##### Raw data

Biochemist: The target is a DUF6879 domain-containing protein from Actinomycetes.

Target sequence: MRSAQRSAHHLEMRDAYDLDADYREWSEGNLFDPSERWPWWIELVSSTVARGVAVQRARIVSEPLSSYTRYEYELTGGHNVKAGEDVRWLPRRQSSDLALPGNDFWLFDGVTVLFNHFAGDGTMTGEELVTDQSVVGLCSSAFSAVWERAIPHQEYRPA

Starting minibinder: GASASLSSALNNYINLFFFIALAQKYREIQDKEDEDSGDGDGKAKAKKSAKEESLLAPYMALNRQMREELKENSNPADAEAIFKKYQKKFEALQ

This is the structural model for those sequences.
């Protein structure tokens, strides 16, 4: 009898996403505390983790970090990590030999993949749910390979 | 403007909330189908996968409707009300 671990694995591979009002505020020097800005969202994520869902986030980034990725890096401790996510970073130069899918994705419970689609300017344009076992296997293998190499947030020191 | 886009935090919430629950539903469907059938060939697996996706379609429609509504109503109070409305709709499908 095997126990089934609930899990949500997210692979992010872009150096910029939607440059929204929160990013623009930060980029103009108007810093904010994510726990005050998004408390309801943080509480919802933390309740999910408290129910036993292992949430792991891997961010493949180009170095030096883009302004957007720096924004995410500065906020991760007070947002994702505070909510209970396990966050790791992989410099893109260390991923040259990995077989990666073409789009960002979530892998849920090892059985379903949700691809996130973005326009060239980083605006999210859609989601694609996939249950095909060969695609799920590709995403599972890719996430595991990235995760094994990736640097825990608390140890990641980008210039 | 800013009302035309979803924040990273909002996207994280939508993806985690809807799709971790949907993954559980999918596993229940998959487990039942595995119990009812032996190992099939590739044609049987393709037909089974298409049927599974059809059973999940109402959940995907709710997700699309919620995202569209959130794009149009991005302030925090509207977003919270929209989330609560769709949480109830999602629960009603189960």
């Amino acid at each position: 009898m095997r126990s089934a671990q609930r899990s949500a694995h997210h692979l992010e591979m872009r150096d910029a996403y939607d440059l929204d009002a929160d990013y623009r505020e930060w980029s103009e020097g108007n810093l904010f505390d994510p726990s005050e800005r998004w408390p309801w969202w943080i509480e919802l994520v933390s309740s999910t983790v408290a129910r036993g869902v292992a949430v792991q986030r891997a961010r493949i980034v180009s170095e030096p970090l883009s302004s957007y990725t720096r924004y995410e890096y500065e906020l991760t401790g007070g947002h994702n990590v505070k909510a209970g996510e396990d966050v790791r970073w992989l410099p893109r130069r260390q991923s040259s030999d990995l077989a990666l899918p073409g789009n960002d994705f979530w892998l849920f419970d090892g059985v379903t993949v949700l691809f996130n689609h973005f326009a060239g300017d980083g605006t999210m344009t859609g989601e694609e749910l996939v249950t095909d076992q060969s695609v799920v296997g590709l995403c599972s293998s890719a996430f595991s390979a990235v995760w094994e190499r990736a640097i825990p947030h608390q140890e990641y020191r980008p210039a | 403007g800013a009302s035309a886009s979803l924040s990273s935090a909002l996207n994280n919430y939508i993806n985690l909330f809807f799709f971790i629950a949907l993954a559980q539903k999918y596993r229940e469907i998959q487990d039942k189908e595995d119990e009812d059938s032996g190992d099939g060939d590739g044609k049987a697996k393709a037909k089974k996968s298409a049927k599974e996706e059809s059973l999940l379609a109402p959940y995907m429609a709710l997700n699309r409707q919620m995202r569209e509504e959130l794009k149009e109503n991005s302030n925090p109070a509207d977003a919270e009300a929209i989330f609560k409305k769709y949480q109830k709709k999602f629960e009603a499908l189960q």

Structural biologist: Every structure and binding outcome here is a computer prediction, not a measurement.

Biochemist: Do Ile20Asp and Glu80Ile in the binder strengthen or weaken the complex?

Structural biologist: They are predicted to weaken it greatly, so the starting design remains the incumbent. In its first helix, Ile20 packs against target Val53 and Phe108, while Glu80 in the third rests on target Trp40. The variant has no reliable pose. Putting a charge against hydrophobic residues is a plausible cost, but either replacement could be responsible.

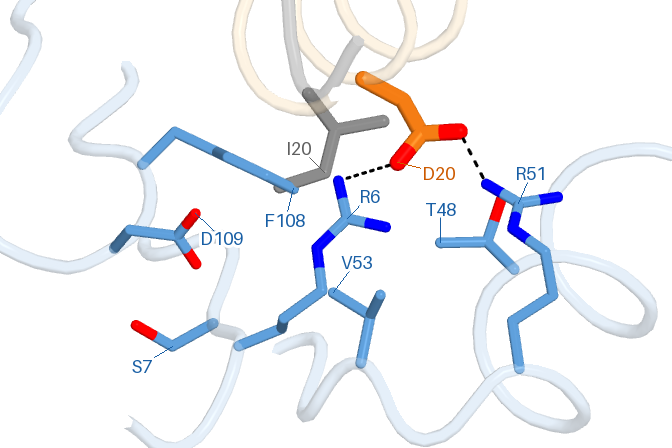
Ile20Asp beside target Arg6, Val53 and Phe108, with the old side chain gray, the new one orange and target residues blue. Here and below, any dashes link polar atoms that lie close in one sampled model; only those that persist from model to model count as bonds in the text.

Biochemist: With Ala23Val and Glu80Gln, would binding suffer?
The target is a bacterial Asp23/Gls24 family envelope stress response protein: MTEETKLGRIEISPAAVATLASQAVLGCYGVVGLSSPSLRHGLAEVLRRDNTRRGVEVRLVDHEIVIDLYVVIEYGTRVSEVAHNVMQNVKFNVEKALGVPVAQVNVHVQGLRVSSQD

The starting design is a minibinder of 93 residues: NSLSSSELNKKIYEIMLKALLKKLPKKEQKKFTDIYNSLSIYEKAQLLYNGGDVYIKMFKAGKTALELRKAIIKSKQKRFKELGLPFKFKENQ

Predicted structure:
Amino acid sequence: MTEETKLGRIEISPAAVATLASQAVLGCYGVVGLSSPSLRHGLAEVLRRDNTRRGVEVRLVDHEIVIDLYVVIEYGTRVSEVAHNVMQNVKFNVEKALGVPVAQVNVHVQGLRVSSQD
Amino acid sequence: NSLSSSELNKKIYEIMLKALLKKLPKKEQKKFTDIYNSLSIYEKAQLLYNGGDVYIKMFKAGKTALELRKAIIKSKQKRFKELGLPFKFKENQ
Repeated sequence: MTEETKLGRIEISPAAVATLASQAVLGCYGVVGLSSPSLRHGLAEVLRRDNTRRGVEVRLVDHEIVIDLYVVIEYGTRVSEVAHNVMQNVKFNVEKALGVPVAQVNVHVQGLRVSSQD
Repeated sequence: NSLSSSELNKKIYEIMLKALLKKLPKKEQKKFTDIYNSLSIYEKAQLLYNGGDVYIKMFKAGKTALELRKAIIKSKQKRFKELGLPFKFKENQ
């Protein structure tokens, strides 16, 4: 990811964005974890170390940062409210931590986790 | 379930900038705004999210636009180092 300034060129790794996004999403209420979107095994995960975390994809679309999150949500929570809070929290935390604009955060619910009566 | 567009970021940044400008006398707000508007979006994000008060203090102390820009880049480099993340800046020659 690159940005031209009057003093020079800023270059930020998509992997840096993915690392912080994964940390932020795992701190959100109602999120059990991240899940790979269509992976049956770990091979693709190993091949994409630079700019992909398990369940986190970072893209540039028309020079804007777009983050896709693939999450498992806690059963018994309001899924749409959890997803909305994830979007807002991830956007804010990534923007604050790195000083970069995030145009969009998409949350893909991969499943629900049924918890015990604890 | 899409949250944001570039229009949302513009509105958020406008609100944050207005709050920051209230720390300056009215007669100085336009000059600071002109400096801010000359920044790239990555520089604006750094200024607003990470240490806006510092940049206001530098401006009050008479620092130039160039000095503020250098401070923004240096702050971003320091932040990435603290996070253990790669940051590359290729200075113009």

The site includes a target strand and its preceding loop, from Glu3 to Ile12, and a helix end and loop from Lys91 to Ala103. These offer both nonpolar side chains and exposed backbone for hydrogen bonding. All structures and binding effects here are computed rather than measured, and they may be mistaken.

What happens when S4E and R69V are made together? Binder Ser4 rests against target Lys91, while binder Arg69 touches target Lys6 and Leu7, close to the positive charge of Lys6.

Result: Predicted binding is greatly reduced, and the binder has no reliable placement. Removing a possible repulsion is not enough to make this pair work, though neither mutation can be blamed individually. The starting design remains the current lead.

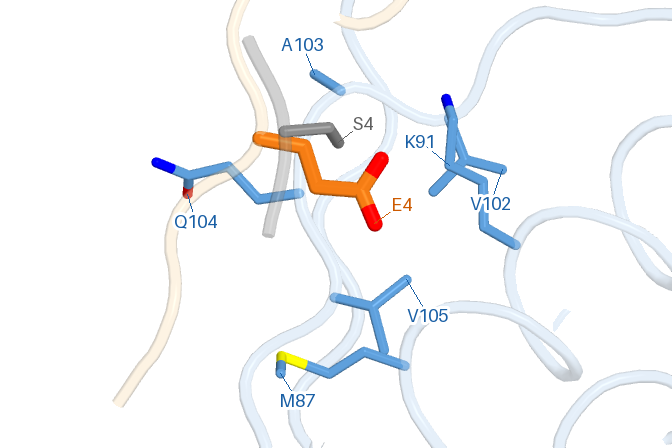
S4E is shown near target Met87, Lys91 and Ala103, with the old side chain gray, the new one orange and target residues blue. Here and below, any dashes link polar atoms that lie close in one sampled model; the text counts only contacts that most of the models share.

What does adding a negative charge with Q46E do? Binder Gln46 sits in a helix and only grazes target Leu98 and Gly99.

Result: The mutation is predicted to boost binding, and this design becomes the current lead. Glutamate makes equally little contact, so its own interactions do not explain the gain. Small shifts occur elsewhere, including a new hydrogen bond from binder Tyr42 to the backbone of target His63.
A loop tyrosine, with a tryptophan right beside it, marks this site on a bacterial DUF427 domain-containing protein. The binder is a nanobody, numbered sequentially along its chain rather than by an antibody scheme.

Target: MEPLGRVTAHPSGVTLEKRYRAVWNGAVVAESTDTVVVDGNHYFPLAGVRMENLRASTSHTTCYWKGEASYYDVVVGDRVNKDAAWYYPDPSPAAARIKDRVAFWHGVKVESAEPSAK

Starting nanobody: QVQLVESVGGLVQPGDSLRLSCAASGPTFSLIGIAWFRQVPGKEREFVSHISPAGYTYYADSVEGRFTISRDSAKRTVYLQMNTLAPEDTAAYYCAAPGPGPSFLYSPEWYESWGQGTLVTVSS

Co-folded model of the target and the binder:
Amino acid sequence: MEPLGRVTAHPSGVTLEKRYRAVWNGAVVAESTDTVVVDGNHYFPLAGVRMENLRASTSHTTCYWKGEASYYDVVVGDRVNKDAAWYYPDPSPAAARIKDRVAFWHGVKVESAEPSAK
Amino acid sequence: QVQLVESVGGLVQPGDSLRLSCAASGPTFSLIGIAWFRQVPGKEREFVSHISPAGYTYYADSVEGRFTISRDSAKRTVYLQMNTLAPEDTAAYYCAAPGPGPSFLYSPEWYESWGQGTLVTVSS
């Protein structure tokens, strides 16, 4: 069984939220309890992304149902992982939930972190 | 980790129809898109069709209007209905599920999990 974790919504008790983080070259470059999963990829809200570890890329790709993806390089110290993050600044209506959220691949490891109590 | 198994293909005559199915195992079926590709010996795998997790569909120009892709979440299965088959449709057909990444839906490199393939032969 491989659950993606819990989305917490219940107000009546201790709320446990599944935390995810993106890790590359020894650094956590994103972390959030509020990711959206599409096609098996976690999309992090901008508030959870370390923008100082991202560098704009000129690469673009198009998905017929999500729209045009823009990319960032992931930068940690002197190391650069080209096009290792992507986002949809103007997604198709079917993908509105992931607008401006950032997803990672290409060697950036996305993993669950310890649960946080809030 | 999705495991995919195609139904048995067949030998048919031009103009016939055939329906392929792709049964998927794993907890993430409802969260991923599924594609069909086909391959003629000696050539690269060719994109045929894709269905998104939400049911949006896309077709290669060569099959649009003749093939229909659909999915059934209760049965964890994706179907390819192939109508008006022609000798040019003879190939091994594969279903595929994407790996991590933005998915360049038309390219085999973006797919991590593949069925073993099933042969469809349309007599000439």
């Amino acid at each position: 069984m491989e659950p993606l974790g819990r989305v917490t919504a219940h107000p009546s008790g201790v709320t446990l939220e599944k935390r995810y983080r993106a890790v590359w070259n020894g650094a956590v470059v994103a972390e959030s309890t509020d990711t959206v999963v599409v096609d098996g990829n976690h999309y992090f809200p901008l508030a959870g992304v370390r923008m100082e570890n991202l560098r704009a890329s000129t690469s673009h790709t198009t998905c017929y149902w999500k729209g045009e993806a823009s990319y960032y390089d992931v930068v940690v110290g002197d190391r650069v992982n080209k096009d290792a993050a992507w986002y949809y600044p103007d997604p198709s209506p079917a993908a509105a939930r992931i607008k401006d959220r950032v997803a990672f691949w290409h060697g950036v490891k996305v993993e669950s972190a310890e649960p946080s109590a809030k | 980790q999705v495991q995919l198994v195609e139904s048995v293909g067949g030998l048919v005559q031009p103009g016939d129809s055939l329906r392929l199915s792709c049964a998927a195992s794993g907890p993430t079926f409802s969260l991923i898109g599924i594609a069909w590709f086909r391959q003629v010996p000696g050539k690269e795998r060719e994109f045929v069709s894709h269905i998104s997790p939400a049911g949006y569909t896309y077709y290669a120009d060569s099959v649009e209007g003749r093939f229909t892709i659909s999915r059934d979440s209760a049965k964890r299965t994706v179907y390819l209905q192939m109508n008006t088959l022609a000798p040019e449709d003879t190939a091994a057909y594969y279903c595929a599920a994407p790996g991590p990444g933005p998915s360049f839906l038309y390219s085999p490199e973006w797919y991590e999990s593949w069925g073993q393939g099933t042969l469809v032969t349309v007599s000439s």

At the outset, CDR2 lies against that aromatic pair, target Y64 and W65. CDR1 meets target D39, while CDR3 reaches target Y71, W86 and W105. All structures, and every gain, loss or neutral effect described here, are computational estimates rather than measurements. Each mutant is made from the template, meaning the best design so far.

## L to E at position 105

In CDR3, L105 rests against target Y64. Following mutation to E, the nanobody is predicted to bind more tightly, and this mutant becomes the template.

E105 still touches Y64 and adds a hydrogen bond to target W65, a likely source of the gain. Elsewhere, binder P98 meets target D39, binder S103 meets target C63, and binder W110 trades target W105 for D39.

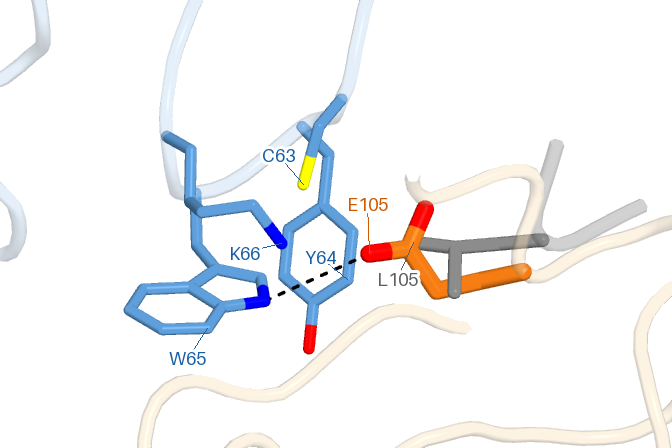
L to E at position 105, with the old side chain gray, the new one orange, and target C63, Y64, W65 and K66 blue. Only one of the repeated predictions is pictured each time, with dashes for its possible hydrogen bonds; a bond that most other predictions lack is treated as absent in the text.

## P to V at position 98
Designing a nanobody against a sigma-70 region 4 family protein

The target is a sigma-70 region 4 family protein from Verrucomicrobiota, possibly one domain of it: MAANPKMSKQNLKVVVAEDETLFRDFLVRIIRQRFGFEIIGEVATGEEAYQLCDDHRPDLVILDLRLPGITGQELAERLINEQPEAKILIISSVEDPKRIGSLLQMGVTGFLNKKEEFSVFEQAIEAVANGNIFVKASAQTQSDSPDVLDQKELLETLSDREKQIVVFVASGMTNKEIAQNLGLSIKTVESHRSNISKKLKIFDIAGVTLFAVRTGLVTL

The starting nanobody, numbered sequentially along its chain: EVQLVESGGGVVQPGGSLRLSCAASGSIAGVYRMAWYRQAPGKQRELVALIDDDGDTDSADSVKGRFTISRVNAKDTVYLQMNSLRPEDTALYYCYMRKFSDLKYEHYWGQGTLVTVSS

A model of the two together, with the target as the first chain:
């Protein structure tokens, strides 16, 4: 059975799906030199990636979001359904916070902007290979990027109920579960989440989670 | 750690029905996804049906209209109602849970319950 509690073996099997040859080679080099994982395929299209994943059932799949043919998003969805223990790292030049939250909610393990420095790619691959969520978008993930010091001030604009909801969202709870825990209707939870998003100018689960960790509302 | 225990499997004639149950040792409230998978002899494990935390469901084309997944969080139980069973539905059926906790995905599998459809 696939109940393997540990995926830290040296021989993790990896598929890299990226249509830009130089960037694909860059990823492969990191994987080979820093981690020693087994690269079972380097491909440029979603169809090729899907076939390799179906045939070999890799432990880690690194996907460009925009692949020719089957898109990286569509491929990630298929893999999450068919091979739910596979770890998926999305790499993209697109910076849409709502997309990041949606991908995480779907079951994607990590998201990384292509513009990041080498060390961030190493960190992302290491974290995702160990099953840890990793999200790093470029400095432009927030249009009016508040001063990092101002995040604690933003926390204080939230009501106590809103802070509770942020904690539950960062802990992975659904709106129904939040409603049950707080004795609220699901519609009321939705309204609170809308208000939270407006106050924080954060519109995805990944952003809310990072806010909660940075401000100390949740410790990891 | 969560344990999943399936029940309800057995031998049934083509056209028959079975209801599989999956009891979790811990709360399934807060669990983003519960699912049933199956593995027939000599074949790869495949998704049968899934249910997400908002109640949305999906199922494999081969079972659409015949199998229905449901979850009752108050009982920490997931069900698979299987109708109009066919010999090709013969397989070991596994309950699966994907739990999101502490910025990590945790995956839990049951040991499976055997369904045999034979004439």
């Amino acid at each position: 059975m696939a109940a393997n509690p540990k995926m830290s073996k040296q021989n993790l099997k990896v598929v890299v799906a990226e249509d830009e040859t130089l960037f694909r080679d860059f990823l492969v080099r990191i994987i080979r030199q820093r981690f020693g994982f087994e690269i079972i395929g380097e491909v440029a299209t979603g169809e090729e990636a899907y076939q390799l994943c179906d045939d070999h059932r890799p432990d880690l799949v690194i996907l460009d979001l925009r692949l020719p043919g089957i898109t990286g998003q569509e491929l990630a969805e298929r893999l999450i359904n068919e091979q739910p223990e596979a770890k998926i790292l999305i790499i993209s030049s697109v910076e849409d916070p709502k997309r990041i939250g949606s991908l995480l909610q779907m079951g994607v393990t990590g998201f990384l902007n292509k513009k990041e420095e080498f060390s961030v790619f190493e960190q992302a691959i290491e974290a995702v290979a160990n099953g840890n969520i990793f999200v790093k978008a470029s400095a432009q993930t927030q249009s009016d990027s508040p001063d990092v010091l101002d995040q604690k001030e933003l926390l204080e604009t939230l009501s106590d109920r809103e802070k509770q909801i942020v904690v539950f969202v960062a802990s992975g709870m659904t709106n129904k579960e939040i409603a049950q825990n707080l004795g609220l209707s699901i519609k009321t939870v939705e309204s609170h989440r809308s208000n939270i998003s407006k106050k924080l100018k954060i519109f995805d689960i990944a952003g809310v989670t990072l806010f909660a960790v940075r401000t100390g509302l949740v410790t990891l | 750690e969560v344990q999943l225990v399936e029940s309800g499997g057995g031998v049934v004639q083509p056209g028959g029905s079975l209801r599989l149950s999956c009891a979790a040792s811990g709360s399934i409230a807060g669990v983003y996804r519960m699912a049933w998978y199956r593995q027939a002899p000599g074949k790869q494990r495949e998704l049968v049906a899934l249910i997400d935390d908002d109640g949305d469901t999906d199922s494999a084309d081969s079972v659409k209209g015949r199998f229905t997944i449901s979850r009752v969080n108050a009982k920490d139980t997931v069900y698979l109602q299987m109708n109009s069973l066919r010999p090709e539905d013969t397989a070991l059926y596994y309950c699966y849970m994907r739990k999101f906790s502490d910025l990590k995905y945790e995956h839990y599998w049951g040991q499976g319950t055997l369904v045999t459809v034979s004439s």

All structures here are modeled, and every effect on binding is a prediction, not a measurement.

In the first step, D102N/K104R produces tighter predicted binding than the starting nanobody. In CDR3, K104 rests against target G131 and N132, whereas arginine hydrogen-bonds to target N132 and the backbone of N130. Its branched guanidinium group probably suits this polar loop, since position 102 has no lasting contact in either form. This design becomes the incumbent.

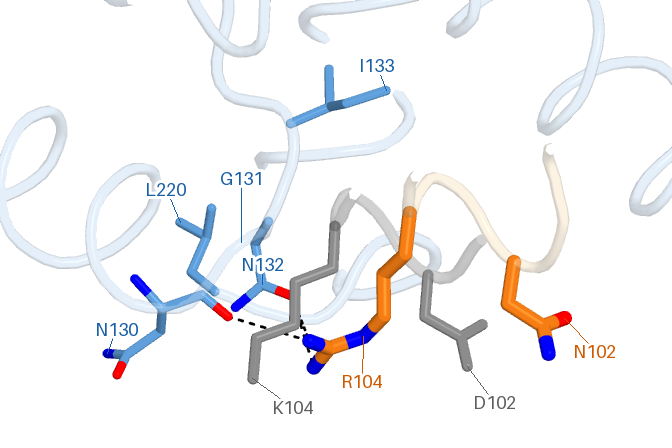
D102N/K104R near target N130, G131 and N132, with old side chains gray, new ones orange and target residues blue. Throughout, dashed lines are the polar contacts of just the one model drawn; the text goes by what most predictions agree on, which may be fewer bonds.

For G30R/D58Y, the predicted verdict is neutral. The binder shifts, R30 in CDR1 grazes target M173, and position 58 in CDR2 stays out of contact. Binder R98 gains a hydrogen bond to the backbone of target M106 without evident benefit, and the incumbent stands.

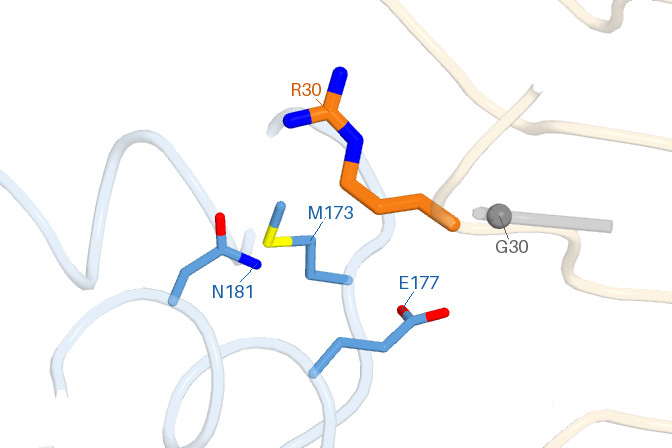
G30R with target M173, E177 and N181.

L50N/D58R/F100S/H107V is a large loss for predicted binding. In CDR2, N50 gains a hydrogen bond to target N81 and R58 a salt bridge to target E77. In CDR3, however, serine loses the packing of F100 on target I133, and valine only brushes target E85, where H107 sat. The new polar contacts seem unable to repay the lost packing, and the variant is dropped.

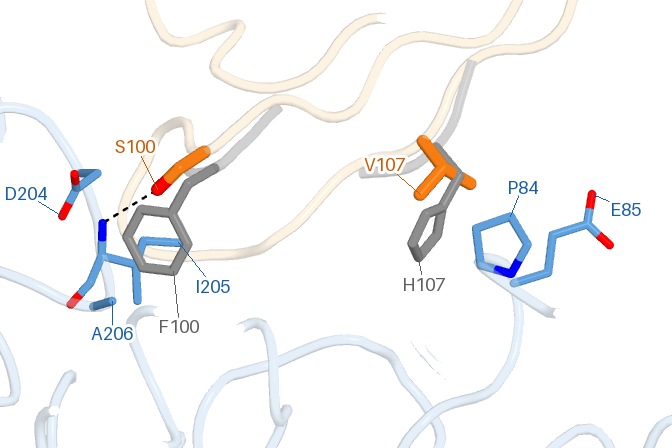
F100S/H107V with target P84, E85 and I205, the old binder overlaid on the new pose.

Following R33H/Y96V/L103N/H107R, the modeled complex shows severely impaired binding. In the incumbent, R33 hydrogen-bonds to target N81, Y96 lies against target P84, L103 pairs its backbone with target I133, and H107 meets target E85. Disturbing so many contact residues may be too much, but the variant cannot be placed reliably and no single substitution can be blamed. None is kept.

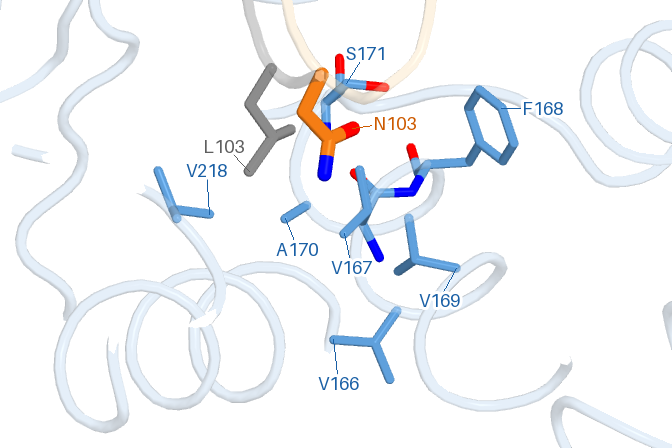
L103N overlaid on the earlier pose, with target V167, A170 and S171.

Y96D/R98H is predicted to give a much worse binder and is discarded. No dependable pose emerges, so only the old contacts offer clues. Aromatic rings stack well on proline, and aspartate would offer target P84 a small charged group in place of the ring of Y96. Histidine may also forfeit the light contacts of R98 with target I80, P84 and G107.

##########

Your objective
Reproduce every line in the data that has the word "together" in it.

Result
What happens when S4E and R69V are made together? Binder Ser4 rests against target Lys91, while binder Arg69 touches target Lys6 and Leu7, close to the positive charge of Lys6.
A model of the two together, with the target as the first chain:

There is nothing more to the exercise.